Auf der vergangenen Mitgliederversammlung am 30.03.2023 wählten die AFK-Mitglieder einen neuen Vorstand. Er setzt sich nun wie folgt zusammen:

1. Vorsitzende: Dr. PD Simone Wisotzki (HSFK), 2. Vorsitzende: Prof. Dr. Eva Maria Hinterhuber (Hochschule Rhein-Waal); Beisitzende: Christine Buchwald (Hochschule Rhein-Waal), Dr. Anna-Lena Hönig (Universität Konstanz), Dr. Julia Leib (Universität Leipzig), Jun.-Prof. Dr. Janpeter Schilling (Rheinland-Pfälzische Technische Universität Kaiserslautern-Landau) und Prof. Dr. Timothy Williams (Universität der Bundeswehr München);

Das Amt der Frauenbeauftragten wird von Madita Standke-Erdmann (King’s College London) und Stefanie Wesch (Potsdam-Institut für Klimafolgenforschung) vertreten; die Sprecher*innen für die »Junge AFK« sind Lilli Kannegießer (Berlin), Linda Ostermann (RWTH Aachen) und Julian Schäfer (RWTH Aachen).

Ein Bericht über das AFK-Kolloquium in Berlin-Spandau soll in Ausgabe 3/23 von W&F erscheinen.

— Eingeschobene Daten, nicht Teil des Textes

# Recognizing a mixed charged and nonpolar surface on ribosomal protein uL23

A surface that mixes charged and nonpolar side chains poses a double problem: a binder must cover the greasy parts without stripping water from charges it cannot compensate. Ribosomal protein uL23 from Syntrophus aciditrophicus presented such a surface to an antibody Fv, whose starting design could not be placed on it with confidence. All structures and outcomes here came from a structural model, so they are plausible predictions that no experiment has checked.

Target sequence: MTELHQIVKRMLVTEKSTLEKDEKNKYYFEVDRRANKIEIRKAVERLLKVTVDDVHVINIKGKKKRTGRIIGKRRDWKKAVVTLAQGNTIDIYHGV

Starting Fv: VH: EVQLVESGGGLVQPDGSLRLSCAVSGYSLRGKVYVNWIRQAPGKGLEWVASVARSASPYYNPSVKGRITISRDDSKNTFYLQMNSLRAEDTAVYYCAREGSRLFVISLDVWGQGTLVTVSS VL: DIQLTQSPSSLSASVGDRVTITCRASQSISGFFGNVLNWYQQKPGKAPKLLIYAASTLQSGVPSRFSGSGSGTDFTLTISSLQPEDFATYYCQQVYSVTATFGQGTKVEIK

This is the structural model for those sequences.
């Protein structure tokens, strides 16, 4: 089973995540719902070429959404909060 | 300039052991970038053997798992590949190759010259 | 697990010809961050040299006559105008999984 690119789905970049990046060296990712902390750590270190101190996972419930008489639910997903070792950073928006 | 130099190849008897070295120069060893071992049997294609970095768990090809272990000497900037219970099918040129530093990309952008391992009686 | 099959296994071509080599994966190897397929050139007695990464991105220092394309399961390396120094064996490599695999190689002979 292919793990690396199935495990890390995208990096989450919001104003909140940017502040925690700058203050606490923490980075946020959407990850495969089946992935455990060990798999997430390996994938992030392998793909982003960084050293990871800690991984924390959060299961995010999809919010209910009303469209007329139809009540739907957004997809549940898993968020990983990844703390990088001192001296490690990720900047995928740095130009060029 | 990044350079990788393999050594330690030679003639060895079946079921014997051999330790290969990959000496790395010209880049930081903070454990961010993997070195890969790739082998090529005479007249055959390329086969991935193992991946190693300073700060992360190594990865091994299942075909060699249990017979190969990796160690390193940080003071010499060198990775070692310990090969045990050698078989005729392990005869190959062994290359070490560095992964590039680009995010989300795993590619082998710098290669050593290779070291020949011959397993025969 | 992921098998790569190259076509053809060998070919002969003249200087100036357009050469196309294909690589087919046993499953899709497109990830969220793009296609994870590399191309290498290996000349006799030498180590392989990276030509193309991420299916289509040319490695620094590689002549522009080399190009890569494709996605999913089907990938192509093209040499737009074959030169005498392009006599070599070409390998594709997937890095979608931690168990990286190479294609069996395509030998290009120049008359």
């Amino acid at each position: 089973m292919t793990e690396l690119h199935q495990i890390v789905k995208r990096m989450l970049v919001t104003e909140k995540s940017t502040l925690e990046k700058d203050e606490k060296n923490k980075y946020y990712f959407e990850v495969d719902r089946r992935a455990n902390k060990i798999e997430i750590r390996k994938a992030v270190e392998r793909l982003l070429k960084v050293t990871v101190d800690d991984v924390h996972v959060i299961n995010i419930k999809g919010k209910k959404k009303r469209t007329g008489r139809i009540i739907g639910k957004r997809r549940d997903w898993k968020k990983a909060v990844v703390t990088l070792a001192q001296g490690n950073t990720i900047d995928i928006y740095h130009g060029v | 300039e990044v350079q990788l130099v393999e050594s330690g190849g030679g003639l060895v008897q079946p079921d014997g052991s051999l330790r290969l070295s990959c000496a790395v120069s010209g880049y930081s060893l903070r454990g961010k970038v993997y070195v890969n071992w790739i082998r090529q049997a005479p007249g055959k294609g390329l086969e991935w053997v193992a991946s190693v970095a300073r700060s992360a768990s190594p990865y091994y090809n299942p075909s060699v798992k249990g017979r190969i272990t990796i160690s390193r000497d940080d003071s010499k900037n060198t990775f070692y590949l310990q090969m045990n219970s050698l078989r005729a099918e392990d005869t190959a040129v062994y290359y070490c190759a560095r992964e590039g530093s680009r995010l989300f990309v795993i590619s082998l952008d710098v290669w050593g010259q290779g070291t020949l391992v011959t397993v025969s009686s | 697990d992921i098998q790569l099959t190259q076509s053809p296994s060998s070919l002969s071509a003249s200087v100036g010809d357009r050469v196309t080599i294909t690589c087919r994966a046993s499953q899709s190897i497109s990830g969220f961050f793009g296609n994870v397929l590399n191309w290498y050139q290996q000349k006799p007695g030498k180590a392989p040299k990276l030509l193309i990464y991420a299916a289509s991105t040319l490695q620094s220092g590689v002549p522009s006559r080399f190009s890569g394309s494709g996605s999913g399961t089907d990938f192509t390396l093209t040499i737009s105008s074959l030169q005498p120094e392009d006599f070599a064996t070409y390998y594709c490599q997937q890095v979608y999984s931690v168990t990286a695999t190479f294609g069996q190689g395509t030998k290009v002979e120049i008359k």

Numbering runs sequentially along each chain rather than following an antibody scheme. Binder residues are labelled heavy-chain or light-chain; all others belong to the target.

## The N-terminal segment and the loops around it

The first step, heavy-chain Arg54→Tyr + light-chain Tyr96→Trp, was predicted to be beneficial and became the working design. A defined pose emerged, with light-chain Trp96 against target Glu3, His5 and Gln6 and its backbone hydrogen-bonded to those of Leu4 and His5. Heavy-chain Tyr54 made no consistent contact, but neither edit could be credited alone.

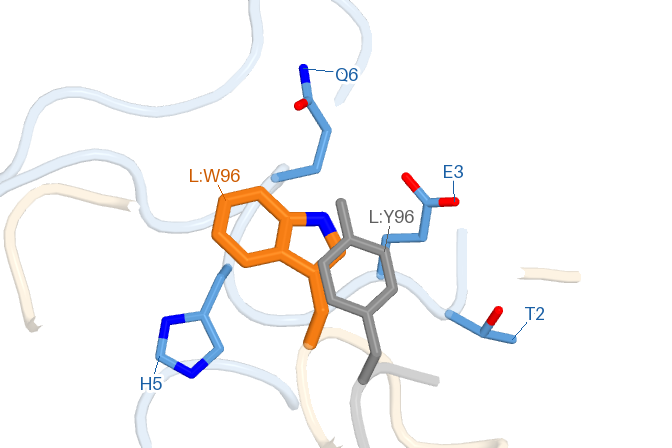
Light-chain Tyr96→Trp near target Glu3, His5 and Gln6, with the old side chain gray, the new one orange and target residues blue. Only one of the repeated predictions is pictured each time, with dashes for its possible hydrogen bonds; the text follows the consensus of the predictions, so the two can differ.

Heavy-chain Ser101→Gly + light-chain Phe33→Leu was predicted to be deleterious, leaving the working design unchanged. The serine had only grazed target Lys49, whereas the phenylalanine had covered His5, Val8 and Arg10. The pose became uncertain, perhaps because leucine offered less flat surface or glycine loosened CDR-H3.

Ankündigung Herbstakademie des BdWi

Thema: Digitalisierung und Demokratie – Herausforderungen nicht nur für Hochschulpolitik

Längst ist die Digitalisierung der Arbeits- und Lebenswelt kein »Neuland« mehr, dennoch stellt der wissenschaftlich-technische Fortschritt uns immer wieder vor neue Herausforderungen, die auch Fragen von gesellschaftspolitischer Bedeutung umfassen. Nicht nur das Beispiel Twitter zeigt, wie umkämpft die Kommunikationsmittel des Mediums Internet sind. Die wachsende Verbreitung von Techniken der »Künstlichen Intelligenz« oder Videokonferenzformaten erzeugen auch im Hochschulbereich Bedarf, sich mit den möglichen Folgen des technologischen Wandels kritisch auseinanderzusetzen.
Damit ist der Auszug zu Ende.